=== Begin Enclosure ===

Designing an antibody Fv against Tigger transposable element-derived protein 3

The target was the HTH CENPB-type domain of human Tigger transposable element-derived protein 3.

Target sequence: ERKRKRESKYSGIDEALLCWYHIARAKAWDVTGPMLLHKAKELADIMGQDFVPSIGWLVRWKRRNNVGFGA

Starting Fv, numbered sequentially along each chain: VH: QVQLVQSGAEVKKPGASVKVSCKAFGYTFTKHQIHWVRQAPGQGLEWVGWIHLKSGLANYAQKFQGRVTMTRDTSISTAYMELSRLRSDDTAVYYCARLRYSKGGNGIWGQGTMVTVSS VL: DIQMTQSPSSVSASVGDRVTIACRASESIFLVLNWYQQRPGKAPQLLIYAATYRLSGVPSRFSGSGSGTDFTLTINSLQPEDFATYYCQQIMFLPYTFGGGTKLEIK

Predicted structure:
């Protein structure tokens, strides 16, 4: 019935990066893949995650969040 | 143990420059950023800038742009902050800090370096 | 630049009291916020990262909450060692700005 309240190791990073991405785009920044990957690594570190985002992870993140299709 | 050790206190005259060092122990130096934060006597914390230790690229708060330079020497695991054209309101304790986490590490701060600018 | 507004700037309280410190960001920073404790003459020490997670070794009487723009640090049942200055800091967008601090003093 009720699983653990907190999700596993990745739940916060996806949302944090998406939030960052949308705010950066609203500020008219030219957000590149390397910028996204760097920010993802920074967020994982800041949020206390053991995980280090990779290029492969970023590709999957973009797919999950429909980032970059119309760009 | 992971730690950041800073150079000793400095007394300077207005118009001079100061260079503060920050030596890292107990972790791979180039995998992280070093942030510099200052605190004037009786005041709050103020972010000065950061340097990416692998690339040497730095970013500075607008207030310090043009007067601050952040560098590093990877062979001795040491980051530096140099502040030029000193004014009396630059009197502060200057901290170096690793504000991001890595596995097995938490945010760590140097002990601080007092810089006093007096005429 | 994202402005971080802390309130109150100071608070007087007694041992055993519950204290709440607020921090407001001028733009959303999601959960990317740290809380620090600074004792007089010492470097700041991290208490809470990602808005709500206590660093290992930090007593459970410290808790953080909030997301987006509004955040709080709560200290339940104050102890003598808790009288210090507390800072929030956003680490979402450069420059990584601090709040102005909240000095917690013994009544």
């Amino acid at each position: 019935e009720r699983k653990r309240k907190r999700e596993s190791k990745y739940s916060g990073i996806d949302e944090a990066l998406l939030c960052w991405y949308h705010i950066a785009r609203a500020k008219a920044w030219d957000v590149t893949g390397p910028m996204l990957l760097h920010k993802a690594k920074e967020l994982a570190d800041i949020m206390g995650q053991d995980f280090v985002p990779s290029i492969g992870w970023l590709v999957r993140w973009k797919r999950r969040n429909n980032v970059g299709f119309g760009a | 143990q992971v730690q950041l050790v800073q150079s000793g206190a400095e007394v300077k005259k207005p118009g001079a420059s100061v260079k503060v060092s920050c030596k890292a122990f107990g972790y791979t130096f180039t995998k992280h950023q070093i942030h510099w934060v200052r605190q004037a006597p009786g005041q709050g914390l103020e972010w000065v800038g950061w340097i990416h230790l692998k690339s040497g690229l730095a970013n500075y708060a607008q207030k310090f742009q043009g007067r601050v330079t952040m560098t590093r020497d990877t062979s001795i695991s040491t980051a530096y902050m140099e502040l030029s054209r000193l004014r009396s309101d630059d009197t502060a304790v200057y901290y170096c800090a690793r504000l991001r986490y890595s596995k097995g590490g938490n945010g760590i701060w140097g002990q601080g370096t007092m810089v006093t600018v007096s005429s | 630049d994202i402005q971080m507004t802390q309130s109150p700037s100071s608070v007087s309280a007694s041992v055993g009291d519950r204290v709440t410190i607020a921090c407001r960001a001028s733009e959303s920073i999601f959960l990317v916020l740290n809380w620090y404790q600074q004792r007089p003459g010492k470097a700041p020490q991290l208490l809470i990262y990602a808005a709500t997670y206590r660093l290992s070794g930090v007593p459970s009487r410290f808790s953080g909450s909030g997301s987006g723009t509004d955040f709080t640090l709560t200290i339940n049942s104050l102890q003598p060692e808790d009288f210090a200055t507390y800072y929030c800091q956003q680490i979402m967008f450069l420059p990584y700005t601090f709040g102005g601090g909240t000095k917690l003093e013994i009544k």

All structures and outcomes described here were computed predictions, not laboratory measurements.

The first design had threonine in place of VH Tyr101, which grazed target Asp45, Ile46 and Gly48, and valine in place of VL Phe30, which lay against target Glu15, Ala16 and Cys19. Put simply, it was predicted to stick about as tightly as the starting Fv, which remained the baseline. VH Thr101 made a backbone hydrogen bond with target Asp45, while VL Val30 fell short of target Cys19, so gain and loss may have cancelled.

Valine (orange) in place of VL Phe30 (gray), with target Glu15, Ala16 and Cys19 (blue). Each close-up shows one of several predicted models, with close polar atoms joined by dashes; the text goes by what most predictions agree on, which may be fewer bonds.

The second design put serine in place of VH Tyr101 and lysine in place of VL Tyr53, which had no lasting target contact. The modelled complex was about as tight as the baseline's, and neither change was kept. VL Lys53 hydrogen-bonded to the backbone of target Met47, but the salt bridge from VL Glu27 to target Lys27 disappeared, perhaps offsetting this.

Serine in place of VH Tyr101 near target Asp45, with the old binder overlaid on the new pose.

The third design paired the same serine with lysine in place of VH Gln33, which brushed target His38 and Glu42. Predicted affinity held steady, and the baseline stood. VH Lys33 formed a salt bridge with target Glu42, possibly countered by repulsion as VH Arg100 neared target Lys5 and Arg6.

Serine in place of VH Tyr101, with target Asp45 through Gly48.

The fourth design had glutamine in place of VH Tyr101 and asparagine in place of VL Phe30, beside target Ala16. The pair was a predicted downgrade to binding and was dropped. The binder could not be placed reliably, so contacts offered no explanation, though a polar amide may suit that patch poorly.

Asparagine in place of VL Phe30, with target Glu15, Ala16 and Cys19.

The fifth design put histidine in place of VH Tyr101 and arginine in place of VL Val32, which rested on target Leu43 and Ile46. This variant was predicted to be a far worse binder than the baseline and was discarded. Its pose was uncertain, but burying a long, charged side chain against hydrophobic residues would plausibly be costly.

=== End Enclosure ===
=== Begin Enclosure ===

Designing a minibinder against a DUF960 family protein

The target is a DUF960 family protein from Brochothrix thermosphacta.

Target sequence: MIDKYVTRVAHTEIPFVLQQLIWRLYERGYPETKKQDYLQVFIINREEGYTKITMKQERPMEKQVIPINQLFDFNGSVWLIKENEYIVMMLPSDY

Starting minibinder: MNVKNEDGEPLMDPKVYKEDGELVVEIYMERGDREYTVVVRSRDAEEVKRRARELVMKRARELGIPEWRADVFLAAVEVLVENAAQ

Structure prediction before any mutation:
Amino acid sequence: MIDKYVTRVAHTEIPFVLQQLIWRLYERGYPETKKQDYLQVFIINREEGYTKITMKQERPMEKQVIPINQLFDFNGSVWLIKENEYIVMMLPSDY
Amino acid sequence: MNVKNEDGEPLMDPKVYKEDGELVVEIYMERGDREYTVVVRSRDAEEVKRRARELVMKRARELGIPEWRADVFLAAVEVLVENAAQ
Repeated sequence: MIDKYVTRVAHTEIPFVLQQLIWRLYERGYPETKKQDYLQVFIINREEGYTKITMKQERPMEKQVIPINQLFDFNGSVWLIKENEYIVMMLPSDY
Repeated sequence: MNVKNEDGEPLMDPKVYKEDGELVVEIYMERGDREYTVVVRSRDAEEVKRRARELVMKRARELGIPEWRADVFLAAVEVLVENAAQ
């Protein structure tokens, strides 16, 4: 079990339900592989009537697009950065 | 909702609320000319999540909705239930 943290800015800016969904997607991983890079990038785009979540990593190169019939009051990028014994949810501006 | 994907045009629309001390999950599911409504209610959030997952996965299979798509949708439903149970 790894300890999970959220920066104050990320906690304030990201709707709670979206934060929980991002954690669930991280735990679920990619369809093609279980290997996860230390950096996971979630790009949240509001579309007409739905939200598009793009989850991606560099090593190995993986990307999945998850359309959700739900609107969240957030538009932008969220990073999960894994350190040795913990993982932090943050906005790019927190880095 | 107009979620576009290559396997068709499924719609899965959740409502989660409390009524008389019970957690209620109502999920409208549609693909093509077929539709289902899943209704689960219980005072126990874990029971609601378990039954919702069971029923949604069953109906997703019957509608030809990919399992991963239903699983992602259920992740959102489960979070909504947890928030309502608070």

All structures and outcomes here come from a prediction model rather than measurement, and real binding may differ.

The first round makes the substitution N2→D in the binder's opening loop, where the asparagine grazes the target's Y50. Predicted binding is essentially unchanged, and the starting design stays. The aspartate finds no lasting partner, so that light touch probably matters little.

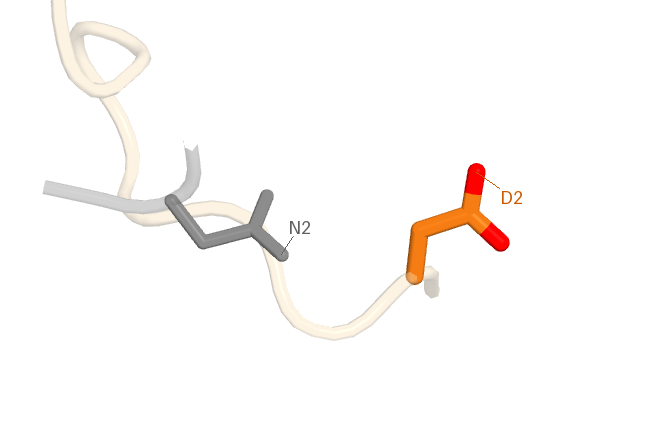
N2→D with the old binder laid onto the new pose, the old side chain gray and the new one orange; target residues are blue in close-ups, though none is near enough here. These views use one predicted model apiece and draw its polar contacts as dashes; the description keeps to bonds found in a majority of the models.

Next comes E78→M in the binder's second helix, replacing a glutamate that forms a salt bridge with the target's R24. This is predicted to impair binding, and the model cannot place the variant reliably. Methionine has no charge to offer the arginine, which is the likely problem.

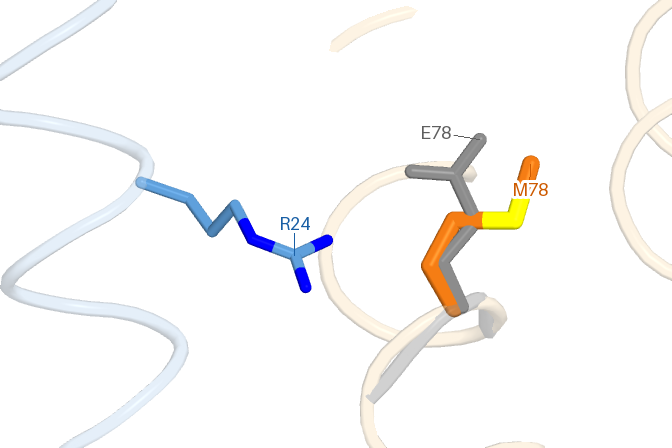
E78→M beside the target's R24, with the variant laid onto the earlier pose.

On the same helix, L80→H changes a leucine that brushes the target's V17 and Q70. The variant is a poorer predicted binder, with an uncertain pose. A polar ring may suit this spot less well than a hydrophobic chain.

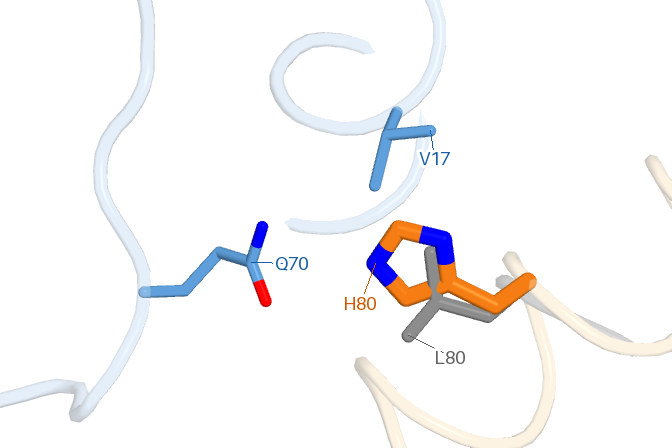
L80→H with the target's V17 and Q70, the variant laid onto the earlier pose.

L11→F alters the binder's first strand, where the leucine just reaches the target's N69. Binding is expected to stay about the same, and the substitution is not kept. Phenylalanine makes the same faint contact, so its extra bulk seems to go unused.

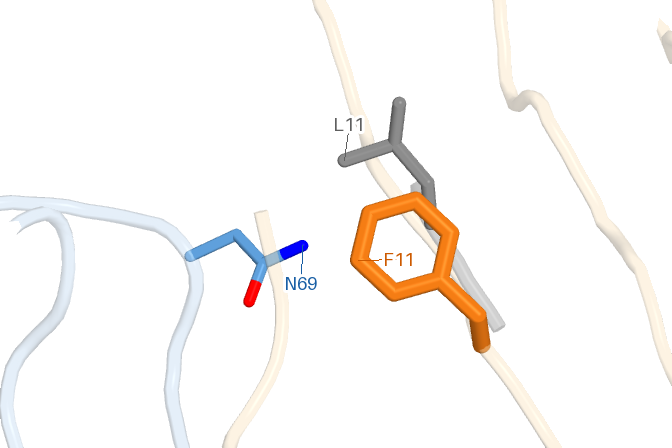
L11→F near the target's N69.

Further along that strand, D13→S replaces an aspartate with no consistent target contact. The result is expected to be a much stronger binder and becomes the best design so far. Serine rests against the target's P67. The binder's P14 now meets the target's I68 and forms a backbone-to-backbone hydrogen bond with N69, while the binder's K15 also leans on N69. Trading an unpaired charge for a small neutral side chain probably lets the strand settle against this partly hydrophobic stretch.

=== End Enclosure ===

§ **PROBLEM STATEMENT**: Starting at the line above with "L11→F alters the", output every line exactly up to and including the line with "Further along that", but none of the pictures.

§ **OUTPUT**:
L11→F alters the binder's first strand, where the leucine just reaches the target's N69. Binding is expected to stay about the same, and the substitution is not kept. Phenylalanine makes the same faint contact, so its extra bulk seems to go unused.

L11→F near the target's N69.

Further along that strand, D13→S replaces an aspartate with no consistent target contact. The result is expected to be a much stronger binder and becomes the best design so far. Serine rests against the target's P67. The binder's P14 now meets the target's I68 and forms a backbone-to-backbone hydrogen bond with N69, while the binder's K15 also leans on N69. Trading an unpaired charge for a small neutral side chain probably lets the strand settle against this partly hydrophobic stretch.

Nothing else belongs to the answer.